Author(s): Rigby SP, Handelsman Y, Lai YL, Abby SL, Tao B, Jones MR

Affiliation(s): Summit Research Group, Stow, Ohio 44224, USA. srigby@neo.rr.com

Publication date & source: 2010-01, Endocr Pract., 16(1):53-63.

Publication type: Randomized Controlled Trial; Research Support, Non-U.S. Gov't

OBJECTIVE: To evaluate the glycemic effect of colesevelam, rosiglitazone, or sitagliptin when added to metformin monotherapy in patients with type 2 diabetes mellitus (DM) and to examine the effects of these antidiabetes agents on lipid and lipoprotein levels.

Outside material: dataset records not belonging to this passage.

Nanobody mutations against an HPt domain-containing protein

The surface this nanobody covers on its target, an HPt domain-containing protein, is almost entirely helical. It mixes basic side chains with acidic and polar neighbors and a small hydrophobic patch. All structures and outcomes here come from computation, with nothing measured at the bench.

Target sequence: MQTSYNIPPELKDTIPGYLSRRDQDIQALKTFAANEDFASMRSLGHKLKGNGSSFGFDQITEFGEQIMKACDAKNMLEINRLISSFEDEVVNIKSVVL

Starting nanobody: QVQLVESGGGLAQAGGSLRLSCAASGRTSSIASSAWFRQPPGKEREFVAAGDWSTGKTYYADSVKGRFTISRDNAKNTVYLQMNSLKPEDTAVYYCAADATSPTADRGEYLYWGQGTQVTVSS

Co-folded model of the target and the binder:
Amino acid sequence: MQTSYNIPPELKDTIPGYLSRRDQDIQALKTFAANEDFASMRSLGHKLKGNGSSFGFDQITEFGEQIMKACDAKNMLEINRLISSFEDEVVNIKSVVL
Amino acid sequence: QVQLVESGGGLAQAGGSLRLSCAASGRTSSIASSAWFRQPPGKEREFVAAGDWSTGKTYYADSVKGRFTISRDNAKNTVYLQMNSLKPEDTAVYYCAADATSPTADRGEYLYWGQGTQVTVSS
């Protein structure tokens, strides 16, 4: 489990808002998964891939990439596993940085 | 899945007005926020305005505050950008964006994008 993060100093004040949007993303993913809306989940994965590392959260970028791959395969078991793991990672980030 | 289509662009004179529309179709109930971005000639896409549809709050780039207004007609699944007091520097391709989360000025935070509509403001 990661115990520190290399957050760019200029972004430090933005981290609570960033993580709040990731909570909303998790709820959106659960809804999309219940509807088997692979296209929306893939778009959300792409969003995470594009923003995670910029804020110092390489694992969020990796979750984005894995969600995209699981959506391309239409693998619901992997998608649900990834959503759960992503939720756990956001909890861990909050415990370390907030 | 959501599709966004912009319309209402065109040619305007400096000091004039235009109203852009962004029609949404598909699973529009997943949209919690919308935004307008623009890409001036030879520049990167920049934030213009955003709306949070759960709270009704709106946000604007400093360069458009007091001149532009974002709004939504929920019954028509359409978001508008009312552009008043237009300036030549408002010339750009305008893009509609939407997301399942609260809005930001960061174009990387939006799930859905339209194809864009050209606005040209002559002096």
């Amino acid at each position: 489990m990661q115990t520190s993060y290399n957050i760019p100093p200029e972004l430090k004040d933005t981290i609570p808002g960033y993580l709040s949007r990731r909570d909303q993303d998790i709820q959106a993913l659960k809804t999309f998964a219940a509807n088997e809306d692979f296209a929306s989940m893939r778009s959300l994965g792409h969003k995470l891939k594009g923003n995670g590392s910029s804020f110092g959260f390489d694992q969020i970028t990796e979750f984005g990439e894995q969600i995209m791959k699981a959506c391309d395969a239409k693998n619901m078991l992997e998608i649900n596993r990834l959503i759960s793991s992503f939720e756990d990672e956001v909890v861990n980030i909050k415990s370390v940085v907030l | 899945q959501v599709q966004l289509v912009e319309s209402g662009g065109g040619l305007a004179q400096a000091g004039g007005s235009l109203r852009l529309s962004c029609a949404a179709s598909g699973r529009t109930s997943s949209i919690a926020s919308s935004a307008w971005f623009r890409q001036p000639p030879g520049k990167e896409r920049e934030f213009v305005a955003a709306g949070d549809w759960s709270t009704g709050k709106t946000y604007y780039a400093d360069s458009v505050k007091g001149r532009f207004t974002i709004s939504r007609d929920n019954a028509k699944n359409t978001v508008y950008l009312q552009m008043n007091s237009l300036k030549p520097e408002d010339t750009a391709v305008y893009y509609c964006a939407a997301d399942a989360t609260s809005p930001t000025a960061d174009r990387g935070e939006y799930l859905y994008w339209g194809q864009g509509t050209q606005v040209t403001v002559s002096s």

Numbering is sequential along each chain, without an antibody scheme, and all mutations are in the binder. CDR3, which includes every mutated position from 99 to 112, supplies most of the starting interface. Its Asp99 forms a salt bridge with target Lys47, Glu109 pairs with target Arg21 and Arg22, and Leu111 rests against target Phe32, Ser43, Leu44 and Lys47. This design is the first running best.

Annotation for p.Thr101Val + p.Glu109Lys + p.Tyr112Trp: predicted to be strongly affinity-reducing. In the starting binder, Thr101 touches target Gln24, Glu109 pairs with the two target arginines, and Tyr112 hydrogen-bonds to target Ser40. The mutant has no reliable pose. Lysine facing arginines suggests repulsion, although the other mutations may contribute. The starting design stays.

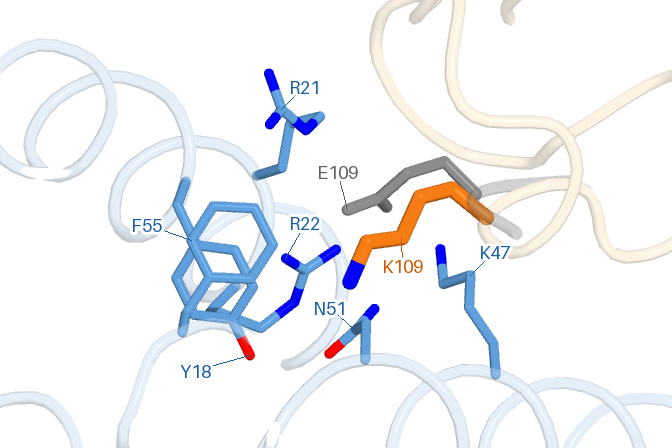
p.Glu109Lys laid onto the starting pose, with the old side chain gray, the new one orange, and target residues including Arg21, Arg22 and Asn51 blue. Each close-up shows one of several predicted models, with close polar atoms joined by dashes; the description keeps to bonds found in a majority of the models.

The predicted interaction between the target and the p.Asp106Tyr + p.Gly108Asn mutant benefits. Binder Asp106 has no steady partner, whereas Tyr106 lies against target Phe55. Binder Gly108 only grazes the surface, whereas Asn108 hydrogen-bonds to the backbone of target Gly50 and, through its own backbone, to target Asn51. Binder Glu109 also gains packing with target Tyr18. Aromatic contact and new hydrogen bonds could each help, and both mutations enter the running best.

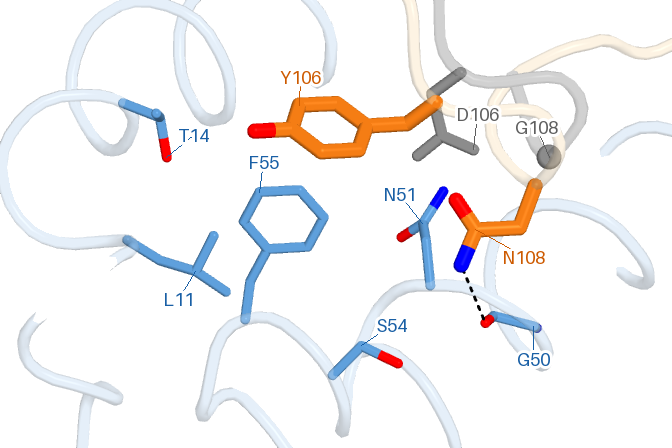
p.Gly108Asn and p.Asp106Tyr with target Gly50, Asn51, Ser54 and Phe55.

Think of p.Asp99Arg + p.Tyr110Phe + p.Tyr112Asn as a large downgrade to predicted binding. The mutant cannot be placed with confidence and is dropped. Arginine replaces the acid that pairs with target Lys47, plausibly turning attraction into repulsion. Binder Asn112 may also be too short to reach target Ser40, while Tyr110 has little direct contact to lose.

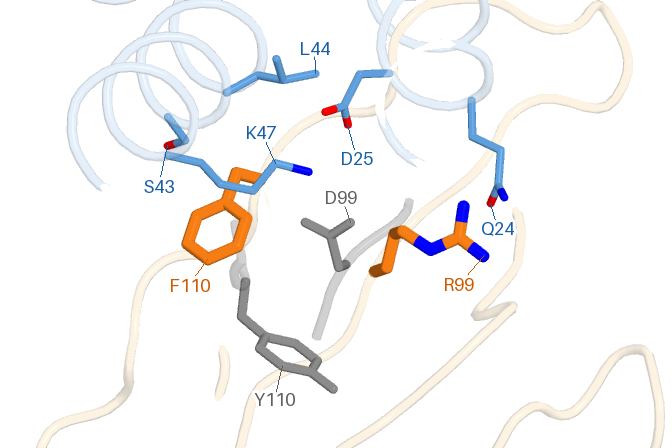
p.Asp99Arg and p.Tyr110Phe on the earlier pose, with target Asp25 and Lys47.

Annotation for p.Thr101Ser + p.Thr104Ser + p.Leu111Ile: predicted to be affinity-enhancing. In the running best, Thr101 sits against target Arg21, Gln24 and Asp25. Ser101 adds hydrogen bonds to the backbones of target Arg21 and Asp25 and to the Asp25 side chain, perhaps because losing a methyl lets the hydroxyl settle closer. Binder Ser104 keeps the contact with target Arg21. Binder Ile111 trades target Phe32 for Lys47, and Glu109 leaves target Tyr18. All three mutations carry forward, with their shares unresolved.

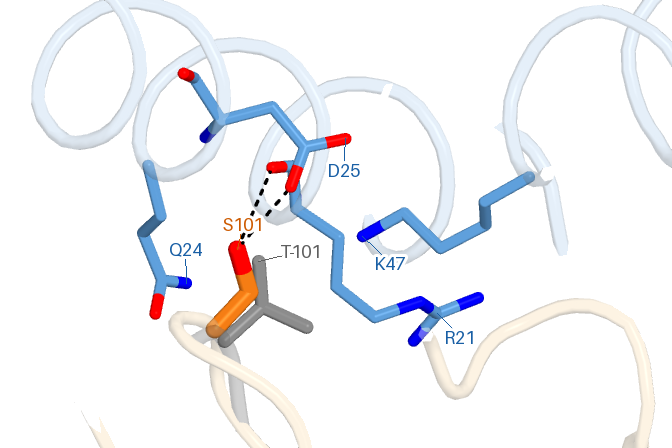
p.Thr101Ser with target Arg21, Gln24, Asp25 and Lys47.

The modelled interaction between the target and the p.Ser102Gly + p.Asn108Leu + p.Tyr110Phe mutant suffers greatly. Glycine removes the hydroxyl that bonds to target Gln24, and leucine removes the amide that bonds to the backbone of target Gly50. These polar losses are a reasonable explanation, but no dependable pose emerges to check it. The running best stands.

METHODS: This 16-week, open-label pilot study conducted between May 2007 and April 2008 at 20 sites in the United States, 7 sites in Mexico, and 6 sites in Colombia, enrolled adults with inadequately controlled type 2 DM (glycated hemoglobin [HbA1c], 7.0%-10.0%) on a stable metformin regimen (1500-2550 mg daily for > or = 3 months). At Week 0, participants were randomly assigned 1:1:1 to open-label colesevelam hydrochloride, 3.75 g daily; open-label rosiglitazone maleate, 4 mg daily; or open-label sitagliptin phosphate, 100 mg daily, in addition to existing metformin therapy. The primary efficacy variable was the change in HbA1c from baseline to Week 16 with last (post-baseline) observation carried forward. RESULTS: In total, 169 participants were randomly assigned to treatment groups (colesevelam, n = 57; rosiglitazone, n = 56; and sitagliptin, n = 56), and 141 participants (83.4%) completed the study. Least-squares mean reductions in HbA1c from baseline were observed in all groups at Week 16 last observation carried forward (colesevelam, -0.3% [P<.031]; rosiglitazone: -0.6% [P<.001]; sitagliptin: -0.4% [P<.009]) At study end, 10 of 56 participants (17.9%) in the colesevelam group, 19 of 54 (35.2%) in the rosiglitazone group, and 15 of 55 (27.3%) in the sitagliptin group achieved HbA1c <7.0%. Colesevelam significantly reduced mean low-density lipoprotein (LDL)-cholesterol levels relative to baseline (11.6%), whereas levels were significantly increased with rosiglitazone and sitagliptin at Week 16 last observation carried forward (7.8% and 7.7%, respectively). Twenty-two of 52 participants (42.3%) in the colesevelam group, 12 of 51 (23.5%) in the rosiglitazone group, and 13 of 53 (24.5%) in the sitagliptin group achieved LDL cholesterol <100 mg/dL at Week 16 last observation carried forward. CONCLUSION: All 3 antidiabetes agents significantly improved glycemic control, but only colesevelam also significantly reduced LDL-cholesterol levels in patients with type 2 DM.